Personally, I take much bigger offense at the word "resources", because it is very dehumanizing. "FTE" is another term I'm not a fan of, because it's often used with fractional numbers like "1.5 FTE", as if we can chop a person in half.




>"FTE" is another term I'm not a fan of, because it's often used with fractional numbers like "1.5 FTE", as if we can chop a person in half.

Huh. See, I actually think that employee quality of life would be much better, at least on the high end, if employers really thought that two half-time folks were worth one full-time, and you could work half-time for half-pay. I dono about you, but I can live well on half what the market would pay me. Yeah, I like having more money, but at some point? half the money for half the time starts looking pretty good, especially with marginal tax rates being what they are.

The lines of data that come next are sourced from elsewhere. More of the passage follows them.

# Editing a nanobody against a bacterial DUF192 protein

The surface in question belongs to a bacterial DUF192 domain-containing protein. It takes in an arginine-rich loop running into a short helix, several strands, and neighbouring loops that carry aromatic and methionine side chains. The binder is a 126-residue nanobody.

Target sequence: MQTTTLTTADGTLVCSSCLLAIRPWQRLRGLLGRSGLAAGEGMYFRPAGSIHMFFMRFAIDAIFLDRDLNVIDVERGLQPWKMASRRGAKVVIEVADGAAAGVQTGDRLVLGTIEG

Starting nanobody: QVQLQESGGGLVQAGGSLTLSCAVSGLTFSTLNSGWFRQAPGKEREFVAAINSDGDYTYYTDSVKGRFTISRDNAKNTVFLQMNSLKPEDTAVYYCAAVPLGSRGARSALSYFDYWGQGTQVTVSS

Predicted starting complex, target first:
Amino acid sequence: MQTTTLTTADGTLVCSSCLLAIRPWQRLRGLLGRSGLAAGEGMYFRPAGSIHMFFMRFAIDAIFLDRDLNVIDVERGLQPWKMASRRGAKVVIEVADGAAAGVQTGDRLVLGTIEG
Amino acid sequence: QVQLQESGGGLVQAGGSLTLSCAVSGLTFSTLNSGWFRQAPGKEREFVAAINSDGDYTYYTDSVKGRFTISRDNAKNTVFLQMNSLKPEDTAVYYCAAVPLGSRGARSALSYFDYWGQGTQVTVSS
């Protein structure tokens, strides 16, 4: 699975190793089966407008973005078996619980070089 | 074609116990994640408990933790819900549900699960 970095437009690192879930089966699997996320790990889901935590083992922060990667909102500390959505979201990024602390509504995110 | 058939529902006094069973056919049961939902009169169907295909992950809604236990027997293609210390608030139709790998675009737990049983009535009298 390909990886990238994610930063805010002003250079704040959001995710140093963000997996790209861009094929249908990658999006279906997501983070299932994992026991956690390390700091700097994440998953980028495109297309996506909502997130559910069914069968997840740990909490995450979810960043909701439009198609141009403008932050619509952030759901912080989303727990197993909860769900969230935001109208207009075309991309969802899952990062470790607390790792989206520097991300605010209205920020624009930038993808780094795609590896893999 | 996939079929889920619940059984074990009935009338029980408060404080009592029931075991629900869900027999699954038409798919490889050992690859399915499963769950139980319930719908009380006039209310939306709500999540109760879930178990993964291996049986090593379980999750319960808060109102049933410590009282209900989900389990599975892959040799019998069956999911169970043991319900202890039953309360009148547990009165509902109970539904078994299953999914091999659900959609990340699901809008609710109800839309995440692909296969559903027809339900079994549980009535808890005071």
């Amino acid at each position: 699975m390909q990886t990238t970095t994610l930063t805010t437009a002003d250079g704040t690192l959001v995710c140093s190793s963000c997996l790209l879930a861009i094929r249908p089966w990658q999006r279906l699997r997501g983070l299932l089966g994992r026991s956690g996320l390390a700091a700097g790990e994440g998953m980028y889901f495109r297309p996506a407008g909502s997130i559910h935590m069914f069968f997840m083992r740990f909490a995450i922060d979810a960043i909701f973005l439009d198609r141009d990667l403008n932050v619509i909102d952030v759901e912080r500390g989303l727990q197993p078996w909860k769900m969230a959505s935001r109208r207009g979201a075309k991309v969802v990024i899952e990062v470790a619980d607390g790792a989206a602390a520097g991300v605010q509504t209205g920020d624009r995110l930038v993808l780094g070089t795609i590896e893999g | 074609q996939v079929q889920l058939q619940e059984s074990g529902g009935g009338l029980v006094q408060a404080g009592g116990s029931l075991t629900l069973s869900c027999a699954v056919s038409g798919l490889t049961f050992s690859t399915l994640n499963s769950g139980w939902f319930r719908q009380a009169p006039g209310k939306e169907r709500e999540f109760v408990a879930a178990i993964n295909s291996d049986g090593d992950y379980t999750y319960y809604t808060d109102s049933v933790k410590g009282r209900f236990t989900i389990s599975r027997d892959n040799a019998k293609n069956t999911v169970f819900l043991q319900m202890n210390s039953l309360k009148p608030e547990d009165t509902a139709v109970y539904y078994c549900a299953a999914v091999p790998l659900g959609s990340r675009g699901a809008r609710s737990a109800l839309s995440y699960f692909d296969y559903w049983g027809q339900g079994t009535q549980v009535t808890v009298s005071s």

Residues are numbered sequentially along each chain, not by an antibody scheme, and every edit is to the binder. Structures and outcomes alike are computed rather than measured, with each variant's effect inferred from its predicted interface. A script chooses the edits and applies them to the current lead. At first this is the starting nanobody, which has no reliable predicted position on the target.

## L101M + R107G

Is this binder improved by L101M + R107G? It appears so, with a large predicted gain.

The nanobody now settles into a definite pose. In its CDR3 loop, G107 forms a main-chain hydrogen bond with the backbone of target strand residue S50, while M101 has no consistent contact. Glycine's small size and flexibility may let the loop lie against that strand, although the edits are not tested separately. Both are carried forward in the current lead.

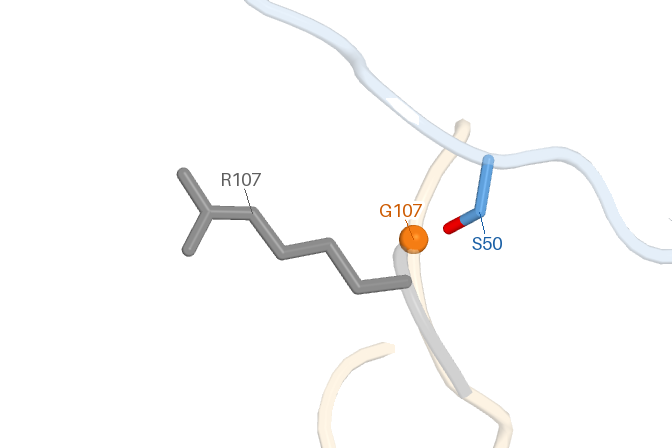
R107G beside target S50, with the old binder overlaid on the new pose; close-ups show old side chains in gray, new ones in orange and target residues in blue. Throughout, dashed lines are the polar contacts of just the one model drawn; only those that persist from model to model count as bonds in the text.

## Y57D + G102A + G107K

In my experience, if you want to go part-time at a high-paying job you can, but it is quite difficult. You have to prove yourself to be difficult to replace, then use the leverage that would normally get you a large raise or a promotion, and spend that leverage on going part-time. You usually also, in my experience, lose company benefits.


This is getting common in Denmark, I think due to two reasons:

1. It's very common for students to work 1 or 2 days/wk while in university, so companies (esp. tech companies) are already set up for it. This is because the way university funding is structured students have an incentive to work ~5-15 hrs/wk, but cannot work more than 15. Some stick with the same arrangement even after they graduate, working 15 hrs/wk to fund a startup, or game company, or whatever.

2. Since benefits (healthcare/childcare/etc.) are provided directly by the state, not tied to your employment, part-time vs. full-time doesn't matter from that perspective.


> Yeah, I like having more money, but at some point? half the money for half the time starts looking pretty good, especially with marginal tax rates being what they are.

Not only that there's nothing to stop you spending that newly-freed time on your own choice of work, assuming you have a sensible contract with your employer. 20 hours/week is a bit too much for me to fill without some direction!


FTE = Full Time Equivalent = "a unit that indicates the workload of an employed person" (Wikipedia). Perhaps you were thinking E = employee?


That's just petty semantics - people use those words all the time even about themselves, in reference to the work provided by the person, not the person him/herself.